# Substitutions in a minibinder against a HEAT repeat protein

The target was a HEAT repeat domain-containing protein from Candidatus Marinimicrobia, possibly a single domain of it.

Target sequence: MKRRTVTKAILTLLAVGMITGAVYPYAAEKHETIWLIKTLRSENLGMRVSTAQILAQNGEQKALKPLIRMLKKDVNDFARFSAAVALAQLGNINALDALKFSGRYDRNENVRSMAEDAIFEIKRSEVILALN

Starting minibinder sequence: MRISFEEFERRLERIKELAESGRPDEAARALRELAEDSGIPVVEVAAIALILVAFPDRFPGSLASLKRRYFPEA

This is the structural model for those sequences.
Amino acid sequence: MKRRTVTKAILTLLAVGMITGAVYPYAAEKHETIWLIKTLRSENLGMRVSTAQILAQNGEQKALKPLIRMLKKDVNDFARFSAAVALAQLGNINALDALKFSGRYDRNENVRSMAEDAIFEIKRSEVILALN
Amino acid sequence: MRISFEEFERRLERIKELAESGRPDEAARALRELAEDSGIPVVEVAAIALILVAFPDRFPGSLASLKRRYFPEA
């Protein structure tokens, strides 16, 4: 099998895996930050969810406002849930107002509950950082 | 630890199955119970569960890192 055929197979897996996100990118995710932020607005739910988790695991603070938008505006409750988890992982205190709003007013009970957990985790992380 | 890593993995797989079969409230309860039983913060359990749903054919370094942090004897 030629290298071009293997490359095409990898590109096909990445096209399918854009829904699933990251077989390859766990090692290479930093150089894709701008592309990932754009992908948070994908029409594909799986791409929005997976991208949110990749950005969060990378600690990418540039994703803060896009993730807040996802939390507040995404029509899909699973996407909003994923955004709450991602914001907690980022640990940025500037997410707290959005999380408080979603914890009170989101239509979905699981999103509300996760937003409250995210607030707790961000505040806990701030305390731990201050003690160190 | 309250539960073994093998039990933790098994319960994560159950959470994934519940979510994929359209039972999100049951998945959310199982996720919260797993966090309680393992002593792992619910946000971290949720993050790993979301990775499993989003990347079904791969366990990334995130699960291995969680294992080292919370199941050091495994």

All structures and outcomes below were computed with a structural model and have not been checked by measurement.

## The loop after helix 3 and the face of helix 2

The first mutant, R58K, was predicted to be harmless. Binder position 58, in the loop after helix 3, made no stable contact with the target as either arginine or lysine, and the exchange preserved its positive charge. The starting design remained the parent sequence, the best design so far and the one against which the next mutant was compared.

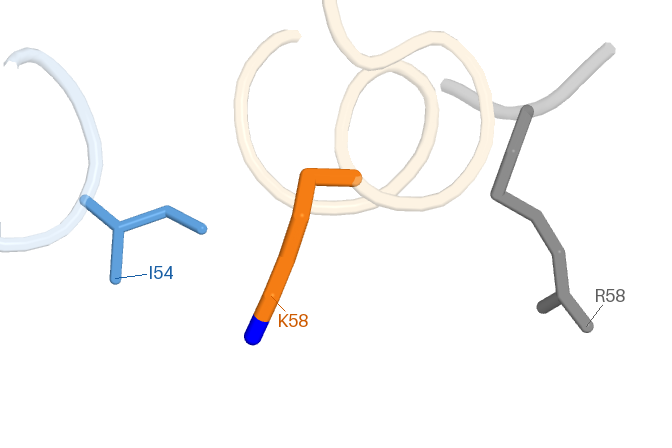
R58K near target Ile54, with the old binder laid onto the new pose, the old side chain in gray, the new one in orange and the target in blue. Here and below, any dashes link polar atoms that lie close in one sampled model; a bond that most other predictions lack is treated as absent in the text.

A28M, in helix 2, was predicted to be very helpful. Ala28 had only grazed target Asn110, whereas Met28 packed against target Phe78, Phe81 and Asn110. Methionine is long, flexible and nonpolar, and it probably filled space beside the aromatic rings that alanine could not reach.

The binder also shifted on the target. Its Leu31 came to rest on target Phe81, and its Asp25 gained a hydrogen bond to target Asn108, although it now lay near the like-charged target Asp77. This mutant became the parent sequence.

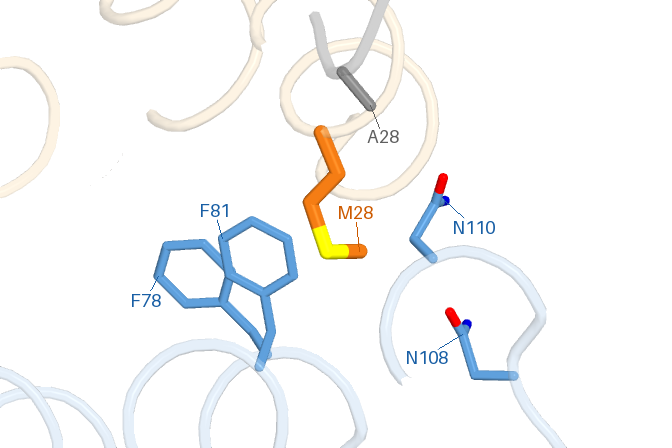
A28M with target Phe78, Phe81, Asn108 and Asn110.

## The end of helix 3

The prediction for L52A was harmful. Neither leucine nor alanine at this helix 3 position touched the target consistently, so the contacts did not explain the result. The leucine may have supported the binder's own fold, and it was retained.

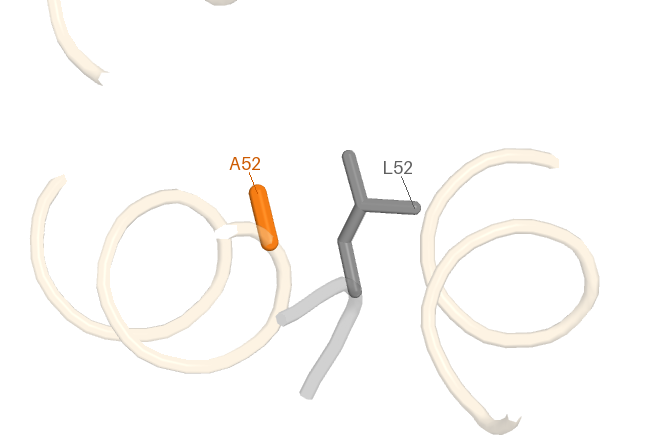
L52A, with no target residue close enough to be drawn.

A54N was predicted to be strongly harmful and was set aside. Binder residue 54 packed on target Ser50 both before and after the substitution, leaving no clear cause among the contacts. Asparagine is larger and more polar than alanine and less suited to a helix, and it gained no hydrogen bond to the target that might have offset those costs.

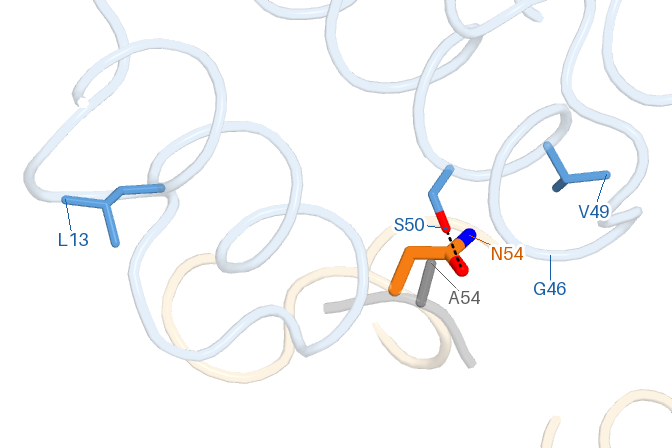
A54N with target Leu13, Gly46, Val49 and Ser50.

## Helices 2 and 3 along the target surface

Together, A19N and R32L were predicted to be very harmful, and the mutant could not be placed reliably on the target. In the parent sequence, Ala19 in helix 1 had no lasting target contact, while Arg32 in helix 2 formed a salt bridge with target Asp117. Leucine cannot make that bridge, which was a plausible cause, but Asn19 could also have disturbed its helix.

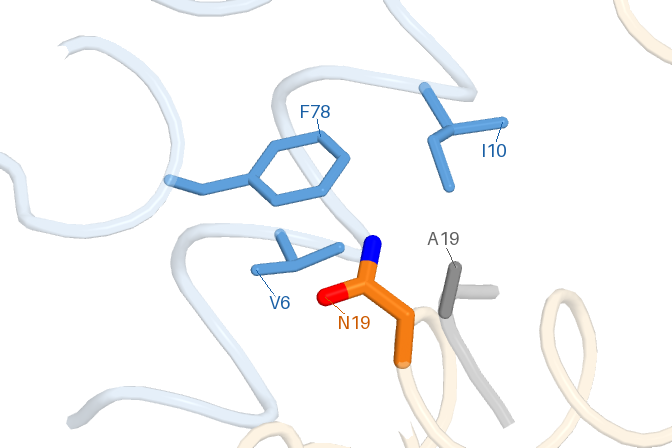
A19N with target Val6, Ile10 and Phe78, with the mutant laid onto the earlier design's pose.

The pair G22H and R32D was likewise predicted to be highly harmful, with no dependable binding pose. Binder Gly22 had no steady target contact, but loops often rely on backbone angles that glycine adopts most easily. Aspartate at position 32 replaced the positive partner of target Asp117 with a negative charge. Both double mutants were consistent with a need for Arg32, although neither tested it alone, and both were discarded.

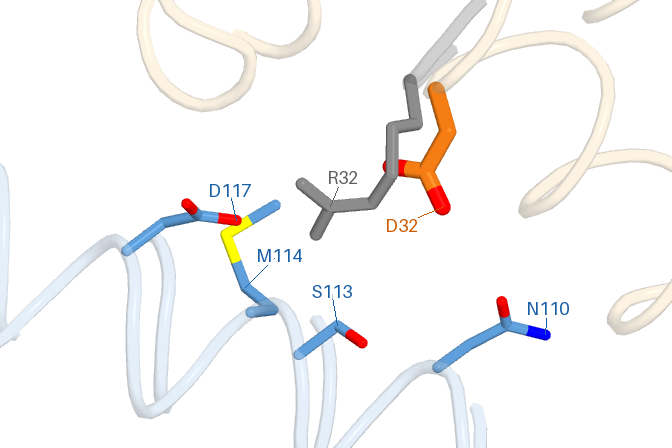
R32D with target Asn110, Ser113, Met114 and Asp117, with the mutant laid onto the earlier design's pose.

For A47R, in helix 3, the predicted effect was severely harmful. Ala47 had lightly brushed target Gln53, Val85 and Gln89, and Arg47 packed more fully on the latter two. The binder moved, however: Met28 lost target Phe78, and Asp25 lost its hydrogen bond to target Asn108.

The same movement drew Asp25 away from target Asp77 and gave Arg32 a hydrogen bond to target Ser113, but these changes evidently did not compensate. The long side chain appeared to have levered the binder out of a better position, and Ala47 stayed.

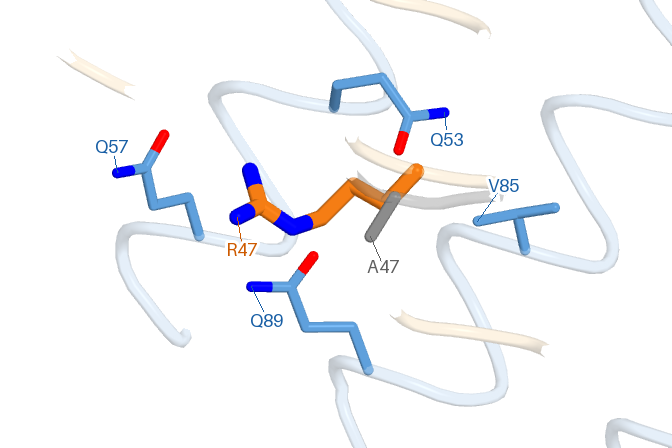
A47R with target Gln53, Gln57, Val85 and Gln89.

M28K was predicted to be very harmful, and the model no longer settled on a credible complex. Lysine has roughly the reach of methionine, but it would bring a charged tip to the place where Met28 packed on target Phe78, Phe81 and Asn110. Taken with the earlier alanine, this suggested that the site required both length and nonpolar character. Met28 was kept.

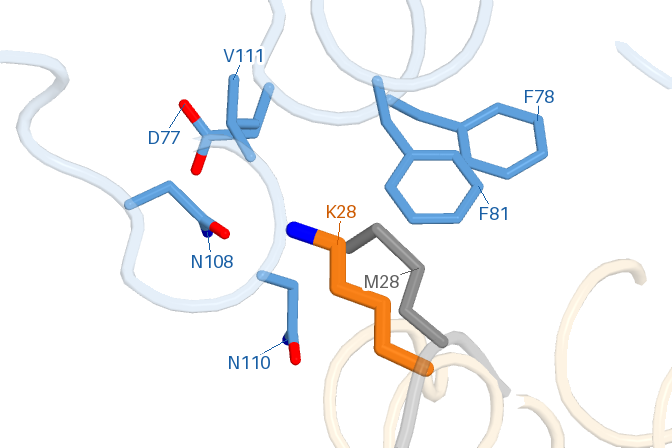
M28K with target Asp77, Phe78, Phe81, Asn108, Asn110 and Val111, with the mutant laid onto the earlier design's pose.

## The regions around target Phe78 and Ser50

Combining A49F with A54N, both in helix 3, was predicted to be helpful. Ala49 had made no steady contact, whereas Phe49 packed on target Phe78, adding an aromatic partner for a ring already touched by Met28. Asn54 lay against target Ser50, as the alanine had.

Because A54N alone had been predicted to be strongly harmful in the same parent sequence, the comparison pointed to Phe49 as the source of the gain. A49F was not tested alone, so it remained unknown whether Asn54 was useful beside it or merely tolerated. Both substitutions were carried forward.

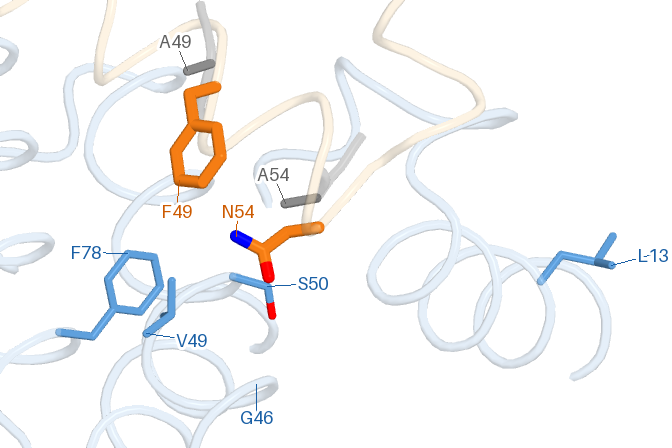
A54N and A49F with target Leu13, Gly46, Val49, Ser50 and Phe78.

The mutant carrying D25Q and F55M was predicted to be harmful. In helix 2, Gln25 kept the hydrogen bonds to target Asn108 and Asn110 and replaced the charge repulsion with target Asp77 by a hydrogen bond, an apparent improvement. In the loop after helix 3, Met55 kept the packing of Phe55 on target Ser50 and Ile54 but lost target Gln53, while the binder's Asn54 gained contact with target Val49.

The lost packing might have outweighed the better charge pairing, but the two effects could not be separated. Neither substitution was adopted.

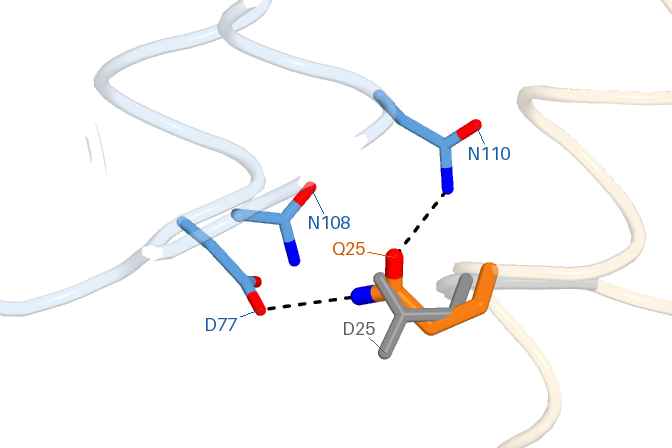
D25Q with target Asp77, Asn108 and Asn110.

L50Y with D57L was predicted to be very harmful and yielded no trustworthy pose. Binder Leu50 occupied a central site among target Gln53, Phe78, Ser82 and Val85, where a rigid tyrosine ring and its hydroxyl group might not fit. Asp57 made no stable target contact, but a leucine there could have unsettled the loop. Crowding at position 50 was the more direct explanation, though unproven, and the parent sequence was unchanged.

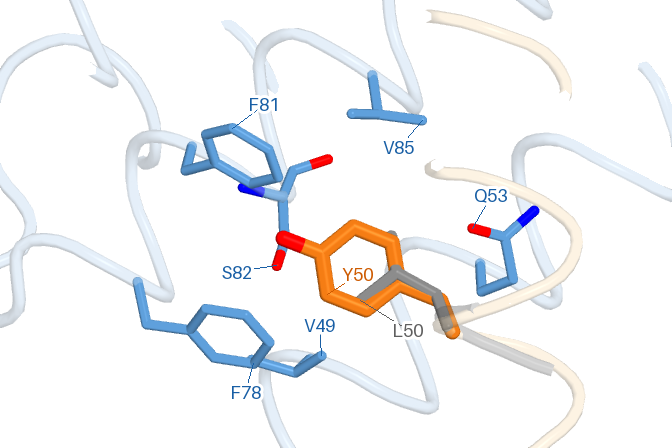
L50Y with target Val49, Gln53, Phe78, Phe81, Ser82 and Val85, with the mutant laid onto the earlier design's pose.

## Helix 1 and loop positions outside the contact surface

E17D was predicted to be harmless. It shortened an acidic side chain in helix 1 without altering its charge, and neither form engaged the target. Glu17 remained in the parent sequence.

→ **WORK TO COMPLETE**
Output only the lines above from the one containing "## The end of helix 3" to the one containing "For A47R, in", both included, exactly as written and with no pictures.

→ **EXPECTED ANSWER**
## The end of helix 3

The prediction for L52A was harmful. Neither leucine nor alanine at this helix 3 position touched the target consistently, so the contacts did not explain the result. The leucine may have supported the binder's own fold, and it was retained.

L52A, with no target residue close enough to be drawn.

A54N was predicted to be strongly harmful and was set aside. Binder residue 54 packed on target Ser50 both before and after the substitution, leaving no clear cause among the contacts. Asparagine is larger and more polar than alanine and less suited to a helix, and it gained no hydrogen bond to the target that might have offset those costs.

A54N with target Leu13, Gly46, Val49 and Ser50.

## Helices 2 and 3 along the target surface

Together, A19N and R32L were predicted to be very harmful, and the mutant could not be placed reliably on the target. In the parent sequence, Ala19 in helix 1 had no lasting target contact, while Arg32 in helix 2 formed a salt bridge with target Asp117. Leucine cannot make that bridge, which was a plausible cause, but Asn19 could also have disturbed its helix.

A19N with target Val6, Ile10 and Phe78, with the mutant laid onto the earlier design's pose.

The pair G22H and R32D was likewise predicted to be highly harmful, with no dependable binding pose. Binder Gly22 had no steady target contact, but loops often rely on backbone angles that glycine adopts most easily. Aspartate at position 32 replaced the positive partner of target Asp117 with a negative charge. Both double mutants were consistent with a need for Arg32, although neither tested it alone, and both were discarded.

R32D with target Asn110, Ser113, Met114 and Asp117, with the mutant laid onto the earlier design's pose.

For A47R, in helix 3, the predicted effect was severely harmful. Ala47 had lightly brushed target Gln53, Val85 and Gln89, and Arg47 packed more fully on the latter two. The binder moved, however: Met28 lost target Phe78, and Asp25 lost its hydrogen bond to target Asn108.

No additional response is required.